Eine neue, von der Deutschen
Forschungsgemeinschaft (DFG) geförderte Forschungsgruppe hat sich nun
zusammengetan, um grundlegende Mechanismen des Juckreizes aufzudecken und auf
diesem Wege zu wirksameren Therapien zu kommen. Initiator und Sprecher der
DFG-Forschungsgruppe "Translationale Pruritusforschung" (FOR 2690)
ist Professor Dr. Martin Schmelz, der an der Medizinischen Fakultät Mannheim
der Universität Heidelberg die Abteilung "Experimentelle
Schmerzforschung" leitet. Mit seiner Arbeit, in der er auch die Beziehung
zwischen den Nervenfasern untersucht, die Schmerzen oder Pruritus auslösen,
genießt der Präsident der Deutschen Schmerzgesellschaft internationale
Reputation.
In den letzten Jahren hat die
Grundlagenforschung zur neuronalen Verarbeitung insbesondere durch
Forschungsarbeiten aus den Vereinigten Staaten sehr große Fortschritte gemacht.

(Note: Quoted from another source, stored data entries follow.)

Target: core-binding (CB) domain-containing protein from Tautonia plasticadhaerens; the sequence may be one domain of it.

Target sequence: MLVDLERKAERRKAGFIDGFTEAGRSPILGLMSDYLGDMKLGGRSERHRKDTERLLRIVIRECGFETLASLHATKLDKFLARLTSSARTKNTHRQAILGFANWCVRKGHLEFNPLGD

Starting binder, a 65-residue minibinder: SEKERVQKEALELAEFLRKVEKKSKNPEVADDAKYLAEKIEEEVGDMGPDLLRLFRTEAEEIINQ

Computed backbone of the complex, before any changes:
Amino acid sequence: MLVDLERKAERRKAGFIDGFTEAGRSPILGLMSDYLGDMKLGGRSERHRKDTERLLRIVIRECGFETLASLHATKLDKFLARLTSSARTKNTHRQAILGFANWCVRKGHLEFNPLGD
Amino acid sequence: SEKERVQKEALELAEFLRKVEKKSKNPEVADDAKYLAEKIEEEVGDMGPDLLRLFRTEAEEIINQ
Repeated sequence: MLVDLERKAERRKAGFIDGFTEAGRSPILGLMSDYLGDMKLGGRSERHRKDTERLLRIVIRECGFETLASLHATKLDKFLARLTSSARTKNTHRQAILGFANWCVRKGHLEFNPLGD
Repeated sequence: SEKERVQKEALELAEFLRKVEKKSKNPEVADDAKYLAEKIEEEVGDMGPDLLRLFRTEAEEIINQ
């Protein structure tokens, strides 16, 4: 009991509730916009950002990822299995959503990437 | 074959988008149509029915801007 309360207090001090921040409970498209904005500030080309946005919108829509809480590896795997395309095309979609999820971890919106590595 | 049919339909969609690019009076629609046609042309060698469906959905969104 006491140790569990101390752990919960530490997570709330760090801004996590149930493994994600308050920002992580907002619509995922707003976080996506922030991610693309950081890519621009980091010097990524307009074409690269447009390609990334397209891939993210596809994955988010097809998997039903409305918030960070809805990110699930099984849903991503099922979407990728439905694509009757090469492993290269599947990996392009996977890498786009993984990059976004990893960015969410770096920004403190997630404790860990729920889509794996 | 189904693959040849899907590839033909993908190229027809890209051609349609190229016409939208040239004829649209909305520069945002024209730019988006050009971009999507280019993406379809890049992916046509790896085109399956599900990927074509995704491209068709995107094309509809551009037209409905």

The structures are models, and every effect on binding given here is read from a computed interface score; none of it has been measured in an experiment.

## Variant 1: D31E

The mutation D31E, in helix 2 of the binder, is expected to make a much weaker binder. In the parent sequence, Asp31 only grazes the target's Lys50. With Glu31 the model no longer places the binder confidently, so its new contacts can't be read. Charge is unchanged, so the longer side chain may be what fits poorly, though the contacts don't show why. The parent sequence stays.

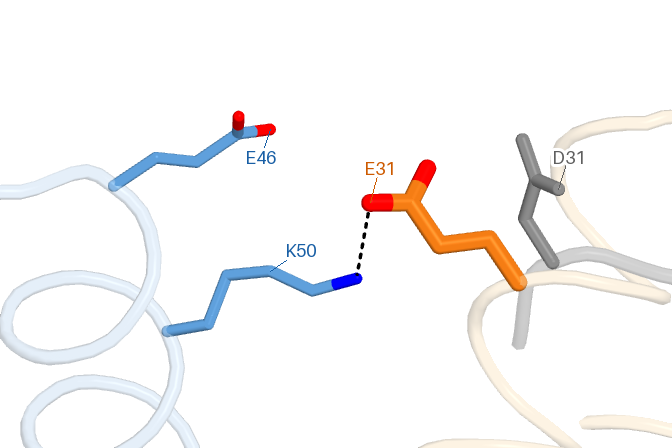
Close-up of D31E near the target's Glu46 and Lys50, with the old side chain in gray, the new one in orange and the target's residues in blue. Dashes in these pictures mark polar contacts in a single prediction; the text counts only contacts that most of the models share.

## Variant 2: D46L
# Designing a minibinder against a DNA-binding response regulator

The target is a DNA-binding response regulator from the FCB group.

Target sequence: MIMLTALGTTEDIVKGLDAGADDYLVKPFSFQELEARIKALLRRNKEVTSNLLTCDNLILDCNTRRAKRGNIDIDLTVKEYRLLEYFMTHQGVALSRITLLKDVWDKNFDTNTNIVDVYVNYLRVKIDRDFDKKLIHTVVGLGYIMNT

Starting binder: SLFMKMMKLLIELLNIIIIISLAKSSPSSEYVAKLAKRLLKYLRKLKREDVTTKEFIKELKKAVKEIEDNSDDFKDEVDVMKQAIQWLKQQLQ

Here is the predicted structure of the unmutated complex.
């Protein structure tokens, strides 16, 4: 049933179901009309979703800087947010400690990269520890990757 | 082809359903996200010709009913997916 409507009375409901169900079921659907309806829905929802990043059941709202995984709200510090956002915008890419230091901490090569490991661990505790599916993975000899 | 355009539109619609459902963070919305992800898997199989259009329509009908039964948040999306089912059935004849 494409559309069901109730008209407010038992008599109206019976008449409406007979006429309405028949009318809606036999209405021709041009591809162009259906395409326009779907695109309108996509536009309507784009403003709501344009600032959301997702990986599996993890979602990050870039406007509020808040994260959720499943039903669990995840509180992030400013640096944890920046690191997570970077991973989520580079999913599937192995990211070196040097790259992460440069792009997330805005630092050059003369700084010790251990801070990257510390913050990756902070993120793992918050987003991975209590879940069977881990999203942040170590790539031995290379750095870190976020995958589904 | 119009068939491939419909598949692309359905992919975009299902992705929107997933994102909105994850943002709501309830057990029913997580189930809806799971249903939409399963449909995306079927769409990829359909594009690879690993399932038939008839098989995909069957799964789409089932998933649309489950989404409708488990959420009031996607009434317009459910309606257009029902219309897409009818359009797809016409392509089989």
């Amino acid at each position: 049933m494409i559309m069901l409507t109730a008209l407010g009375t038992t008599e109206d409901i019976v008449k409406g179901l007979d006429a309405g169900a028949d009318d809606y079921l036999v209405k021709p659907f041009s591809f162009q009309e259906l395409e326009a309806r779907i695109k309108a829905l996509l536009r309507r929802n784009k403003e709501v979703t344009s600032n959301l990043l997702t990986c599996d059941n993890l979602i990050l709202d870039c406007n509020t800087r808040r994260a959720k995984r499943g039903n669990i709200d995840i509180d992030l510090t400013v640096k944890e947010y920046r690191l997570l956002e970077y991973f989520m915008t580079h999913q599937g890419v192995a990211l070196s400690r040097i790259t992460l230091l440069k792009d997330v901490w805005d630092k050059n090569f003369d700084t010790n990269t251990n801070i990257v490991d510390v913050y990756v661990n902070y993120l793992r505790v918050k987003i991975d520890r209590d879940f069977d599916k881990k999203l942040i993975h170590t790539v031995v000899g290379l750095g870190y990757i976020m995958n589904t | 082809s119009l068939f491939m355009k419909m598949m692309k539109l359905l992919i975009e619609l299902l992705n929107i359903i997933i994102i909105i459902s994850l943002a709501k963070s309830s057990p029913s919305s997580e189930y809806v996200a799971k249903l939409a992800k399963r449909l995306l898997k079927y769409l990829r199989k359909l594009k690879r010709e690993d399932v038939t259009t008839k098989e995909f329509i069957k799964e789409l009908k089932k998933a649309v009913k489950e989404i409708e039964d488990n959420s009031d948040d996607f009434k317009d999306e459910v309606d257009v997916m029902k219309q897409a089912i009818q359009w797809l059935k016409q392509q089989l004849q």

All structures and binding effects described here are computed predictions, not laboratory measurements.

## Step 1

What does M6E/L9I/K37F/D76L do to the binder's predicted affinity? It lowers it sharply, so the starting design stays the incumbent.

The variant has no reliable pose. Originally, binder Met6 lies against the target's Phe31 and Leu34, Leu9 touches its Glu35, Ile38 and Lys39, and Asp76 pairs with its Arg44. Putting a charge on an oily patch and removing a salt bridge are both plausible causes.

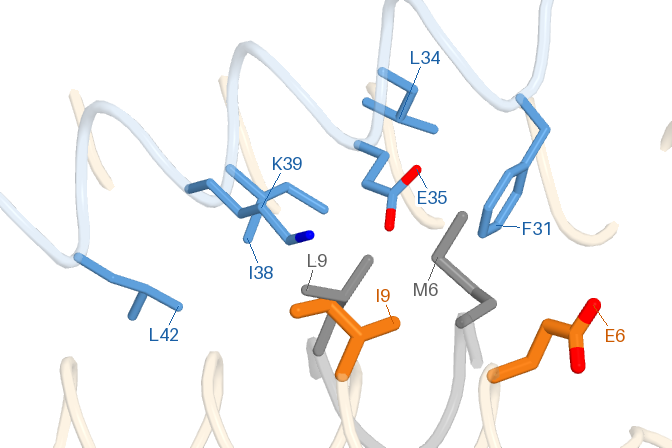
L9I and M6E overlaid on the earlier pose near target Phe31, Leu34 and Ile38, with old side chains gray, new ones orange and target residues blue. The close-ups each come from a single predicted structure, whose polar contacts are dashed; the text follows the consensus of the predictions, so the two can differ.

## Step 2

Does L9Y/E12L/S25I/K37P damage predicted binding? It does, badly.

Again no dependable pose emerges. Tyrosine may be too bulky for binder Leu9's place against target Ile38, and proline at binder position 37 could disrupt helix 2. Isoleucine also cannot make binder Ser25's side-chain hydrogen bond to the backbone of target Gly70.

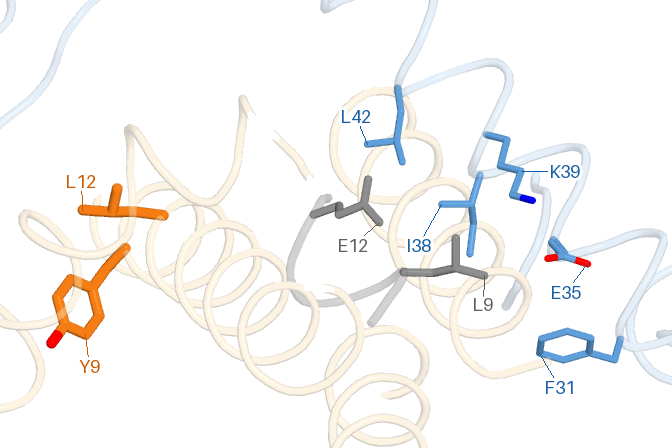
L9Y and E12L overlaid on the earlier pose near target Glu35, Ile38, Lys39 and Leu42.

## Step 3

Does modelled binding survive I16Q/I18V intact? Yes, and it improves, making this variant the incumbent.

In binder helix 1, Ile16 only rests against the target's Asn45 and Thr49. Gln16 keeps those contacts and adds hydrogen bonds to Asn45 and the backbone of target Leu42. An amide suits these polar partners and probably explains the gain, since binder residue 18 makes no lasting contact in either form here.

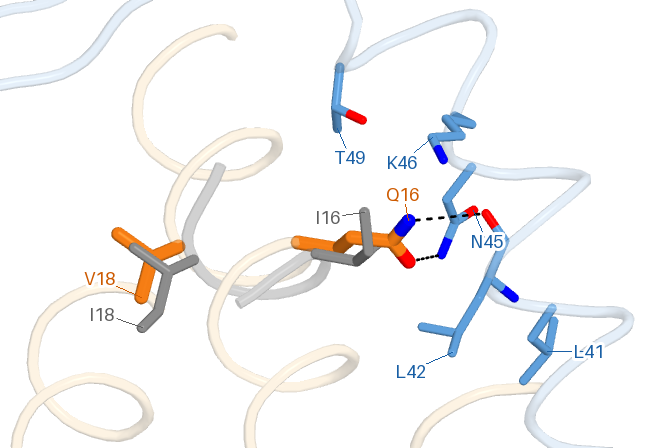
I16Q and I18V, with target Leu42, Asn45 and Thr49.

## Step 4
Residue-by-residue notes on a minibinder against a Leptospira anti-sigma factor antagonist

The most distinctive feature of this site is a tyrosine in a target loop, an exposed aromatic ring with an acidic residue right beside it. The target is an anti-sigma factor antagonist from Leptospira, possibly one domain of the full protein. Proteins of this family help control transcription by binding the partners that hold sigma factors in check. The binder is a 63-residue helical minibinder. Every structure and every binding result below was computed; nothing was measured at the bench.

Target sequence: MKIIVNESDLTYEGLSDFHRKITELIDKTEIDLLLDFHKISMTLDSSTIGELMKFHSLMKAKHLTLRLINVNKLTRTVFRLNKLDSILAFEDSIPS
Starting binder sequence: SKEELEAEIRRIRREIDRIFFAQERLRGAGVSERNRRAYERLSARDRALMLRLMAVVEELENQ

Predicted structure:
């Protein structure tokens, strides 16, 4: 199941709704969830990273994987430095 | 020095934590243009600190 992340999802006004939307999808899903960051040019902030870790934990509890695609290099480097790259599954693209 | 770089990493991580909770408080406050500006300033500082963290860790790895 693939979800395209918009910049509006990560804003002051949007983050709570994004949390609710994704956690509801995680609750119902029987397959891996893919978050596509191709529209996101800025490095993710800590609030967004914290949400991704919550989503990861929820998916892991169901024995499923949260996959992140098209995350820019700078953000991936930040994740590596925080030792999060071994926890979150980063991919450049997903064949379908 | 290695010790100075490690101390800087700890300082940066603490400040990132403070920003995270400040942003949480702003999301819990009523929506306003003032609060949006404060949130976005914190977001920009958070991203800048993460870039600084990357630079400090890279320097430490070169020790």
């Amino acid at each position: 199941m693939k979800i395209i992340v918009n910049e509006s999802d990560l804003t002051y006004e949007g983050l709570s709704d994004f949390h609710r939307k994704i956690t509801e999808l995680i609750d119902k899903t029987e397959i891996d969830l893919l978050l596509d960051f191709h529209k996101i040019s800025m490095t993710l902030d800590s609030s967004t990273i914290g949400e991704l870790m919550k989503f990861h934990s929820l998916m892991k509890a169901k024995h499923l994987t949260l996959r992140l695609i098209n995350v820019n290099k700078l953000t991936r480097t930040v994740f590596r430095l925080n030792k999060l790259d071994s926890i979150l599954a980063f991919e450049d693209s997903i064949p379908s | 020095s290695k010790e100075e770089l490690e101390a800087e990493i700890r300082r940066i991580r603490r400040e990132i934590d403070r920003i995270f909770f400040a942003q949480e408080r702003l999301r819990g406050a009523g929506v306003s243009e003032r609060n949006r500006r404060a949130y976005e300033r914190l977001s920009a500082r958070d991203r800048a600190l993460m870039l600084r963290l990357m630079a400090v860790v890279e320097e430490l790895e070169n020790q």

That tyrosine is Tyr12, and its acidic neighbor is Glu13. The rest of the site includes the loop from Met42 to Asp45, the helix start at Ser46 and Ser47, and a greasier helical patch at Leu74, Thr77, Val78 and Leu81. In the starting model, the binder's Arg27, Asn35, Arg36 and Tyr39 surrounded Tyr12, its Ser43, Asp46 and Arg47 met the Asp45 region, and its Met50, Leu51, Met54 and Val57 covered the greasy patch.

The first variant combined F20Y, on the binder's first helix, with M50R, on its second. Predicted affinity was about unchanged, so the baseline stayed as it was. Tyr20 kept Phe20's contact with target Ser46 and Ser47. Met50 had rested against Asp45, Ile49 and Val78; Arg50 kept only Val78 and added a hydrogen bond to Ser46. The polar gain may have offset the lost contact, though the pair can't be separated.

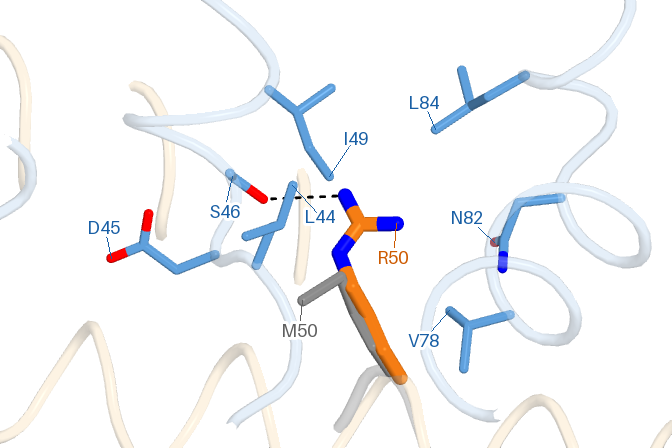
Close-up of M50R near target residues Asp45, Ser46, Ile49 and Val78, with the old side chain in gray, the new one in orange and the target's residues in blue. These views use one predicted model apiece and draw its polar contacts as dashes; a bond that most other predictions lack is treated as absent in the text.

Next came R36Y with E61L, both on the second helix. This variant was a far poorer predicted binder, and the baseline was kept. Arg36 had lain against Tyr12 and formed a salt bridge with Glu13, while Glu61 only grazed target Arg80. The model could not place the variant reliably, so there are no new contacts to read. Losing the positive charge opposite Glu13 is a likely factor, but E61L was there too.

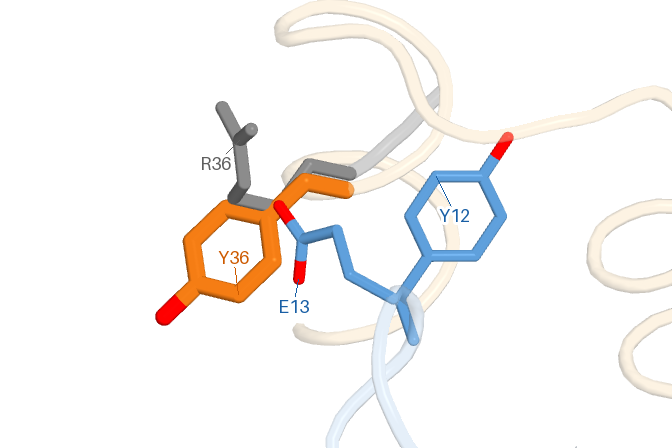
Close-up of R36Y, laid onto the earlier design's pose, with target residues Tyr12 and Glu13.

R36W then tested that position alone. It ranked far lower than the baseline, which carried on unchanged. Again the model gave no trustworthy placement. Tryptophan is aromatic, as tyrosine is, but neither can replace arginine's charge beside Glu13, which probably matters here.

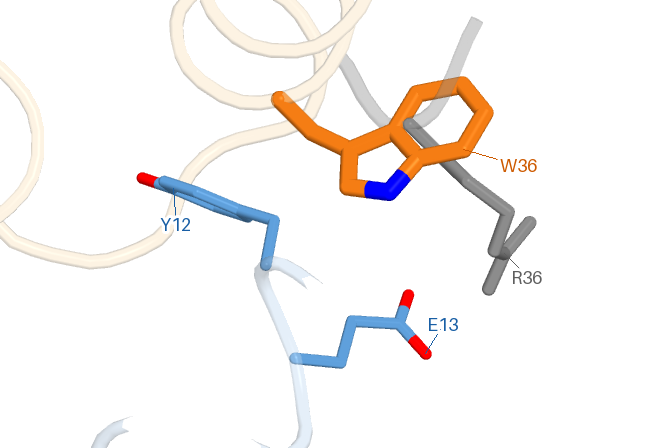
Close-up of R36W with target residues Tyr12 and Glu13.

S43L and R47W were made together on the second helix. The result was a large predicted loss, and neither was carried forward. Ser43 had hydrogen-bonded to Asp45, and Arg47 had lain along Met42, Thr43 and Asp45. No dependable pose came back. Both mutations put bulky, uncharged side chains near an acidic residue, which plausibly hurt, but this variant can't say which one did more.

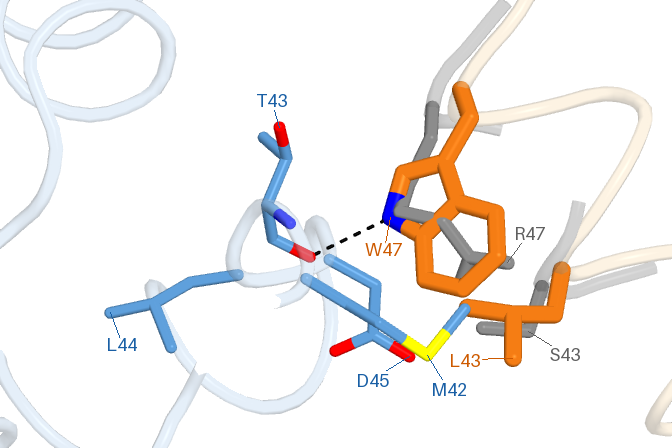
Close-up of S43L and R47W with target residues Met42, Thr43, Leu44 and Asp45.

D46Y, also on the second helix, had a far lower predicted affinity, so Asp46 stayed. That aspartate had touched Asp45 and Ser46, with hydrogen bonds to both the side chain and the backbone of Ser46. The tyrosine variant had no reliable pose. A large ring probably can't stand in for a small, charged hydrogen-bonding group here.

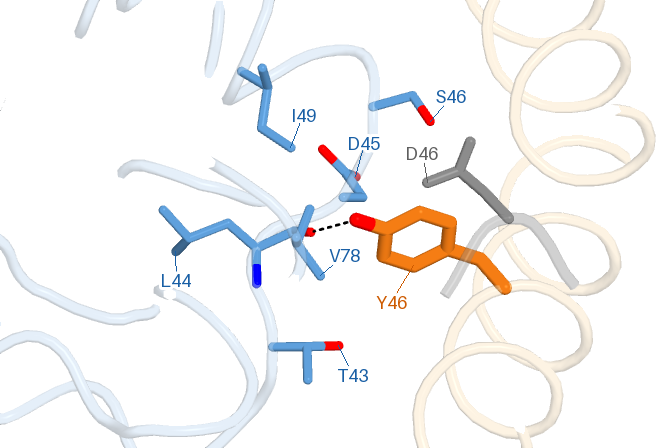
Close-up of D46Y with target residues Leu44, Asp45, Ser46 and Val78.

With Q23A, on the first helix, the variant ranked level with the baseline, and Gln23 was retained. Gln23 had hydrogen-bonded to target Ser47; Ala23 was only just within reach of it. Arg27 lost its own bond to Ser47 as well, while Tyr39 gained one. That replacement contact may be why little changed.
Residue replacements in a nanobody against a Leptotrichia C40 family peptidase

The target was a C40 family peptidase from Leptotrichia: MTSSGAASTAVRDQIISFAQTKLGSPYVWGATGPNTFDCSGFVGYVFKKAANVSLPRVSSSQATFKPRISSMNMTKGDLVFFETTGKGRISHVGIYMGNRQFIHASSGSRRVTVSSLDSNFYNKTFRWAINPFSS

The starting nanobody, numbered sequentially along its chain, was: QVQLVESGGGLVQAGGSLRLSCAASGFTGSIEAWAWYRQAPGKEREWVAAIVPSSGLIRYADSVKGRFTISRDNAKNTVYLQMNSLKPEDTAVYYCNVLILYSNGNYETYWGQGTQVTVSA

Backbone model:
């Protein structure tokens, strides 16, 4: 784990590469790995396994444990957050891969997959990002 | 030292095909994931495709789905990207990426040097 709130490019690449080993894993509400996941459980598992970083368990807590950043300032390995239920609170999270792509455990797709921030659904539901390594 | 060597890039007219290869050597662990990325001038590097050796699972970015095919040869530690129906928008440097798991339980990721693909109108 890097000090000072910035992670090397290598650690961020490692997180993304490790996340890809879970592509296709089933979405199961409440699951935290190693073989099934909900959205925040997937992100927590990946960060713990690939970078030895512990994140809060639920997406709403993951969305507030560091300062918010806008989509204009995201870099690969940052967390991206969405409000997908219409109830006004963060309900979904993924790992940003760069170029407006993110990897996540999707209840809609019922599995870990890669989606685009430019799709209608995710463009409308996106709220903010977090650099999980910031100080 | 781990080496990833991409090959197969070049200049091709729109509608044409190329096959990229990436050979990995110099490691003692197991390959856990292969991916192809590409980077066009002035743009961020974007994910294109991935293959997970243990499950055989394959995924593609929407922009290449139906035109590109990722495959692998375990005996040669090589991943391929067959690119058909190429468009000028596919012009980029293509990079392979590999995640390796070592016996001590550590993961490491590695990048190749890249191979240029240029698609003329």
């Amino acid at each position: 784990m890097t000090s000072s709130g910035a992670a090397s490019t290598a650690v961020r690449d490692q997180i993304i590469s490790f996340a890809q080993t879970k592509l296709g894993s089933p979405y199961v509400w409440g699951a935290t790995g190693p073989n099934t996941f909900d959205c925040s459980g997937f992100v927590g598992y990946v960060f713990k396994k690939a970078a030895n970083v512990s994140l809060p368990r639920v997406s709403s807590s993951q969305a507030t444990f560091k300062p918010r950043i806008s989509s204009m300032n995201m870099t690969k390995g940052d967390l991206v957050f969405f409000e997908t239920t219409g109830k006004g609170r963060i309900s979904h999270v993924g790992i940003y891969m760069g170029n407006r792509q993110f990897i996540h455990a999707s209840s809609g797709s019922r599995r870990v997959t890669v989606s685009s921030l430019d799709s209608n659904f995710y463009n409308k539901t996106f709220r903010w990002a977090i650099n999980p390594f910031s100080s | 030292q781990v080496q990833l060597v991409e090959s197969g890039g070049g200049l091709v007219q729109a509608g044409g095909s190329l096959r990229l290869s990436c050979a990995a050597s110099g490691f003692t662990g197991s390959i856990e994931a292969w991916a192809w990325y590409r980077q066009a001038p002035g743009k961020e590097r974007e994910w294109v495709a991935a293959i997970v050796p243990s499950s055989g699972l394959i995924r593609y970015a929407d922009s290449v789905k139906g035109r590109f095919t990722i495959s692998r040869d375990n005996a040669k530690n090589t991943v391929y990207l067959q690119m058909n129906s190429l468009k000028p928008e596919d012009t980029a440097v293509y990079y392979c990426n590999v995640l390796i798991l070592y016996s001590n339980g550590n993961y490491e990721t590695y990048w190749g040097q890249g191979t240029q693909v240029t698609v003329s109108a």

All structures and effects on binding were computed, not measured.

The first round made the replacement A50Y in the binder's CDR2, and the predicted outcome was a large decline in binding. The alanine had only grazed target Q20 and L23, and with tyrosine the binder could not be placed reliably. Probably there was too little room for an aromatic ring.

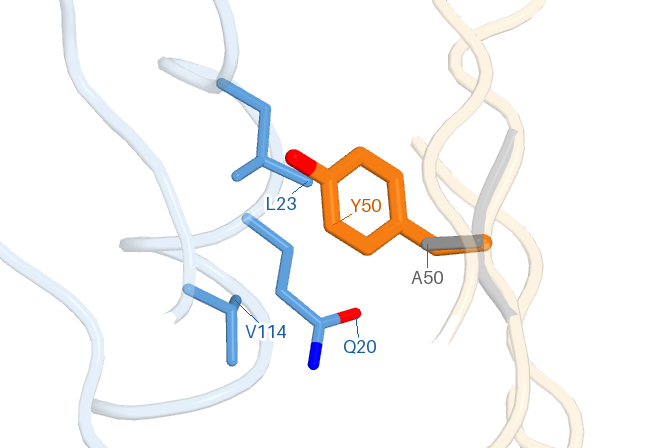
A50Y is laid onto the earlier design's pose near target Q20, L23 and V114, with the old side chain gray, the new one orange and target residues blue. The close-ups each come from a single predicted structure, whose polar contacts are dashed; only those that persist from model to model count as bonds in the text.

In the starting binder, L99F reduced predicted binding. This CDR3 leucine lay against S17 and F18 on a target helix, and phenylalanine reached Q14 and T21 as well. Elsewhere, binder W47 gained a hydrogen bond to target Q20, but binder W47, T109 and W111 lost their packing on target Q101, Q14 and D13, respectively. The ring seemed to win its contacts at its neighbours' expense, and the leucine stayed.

Jetzt gilt es, diese neuen Erkenntnisse aus der Forschung mit Nagetieren auf
den Menschen zu übertragen. Deutsche Forscher nehmen in der translationalen
Juckreizforschung eine führende Position ein und sind für diese Aufgabe daher
prädestiniert.
Auf der Basis langjähriger
Forschungskooperationen zum Juckreiz konnten Professor Schmelz und Professor
Dr. Sonja Ständer, die an der Universitätshautklinik Münster die erste
Juckreizambulanz leitet, deutschlandweit Experten in ihrer Forschungsgruppe
versammeln. Die Wissenschaftler stammen aus unterschiedlichen medizinischen
Bereichen, um der Vielzahl von Einflussfaktoren gerecht zu werden. Das
Konsortium setzt sich aus klinischen Forschern und Grundlagenforschern aus der
Dermatologie, Neurophysiologie, Anästhesiologie, Neurologie, Gastroenterologie
und Radiologie zusammen, die an den Universitäten in Heidelberg, Münster,
Hannover, Erlangen, Mainz, Würzburg, Düsseldorf und Oldenburg forschen (www.prusearch.net).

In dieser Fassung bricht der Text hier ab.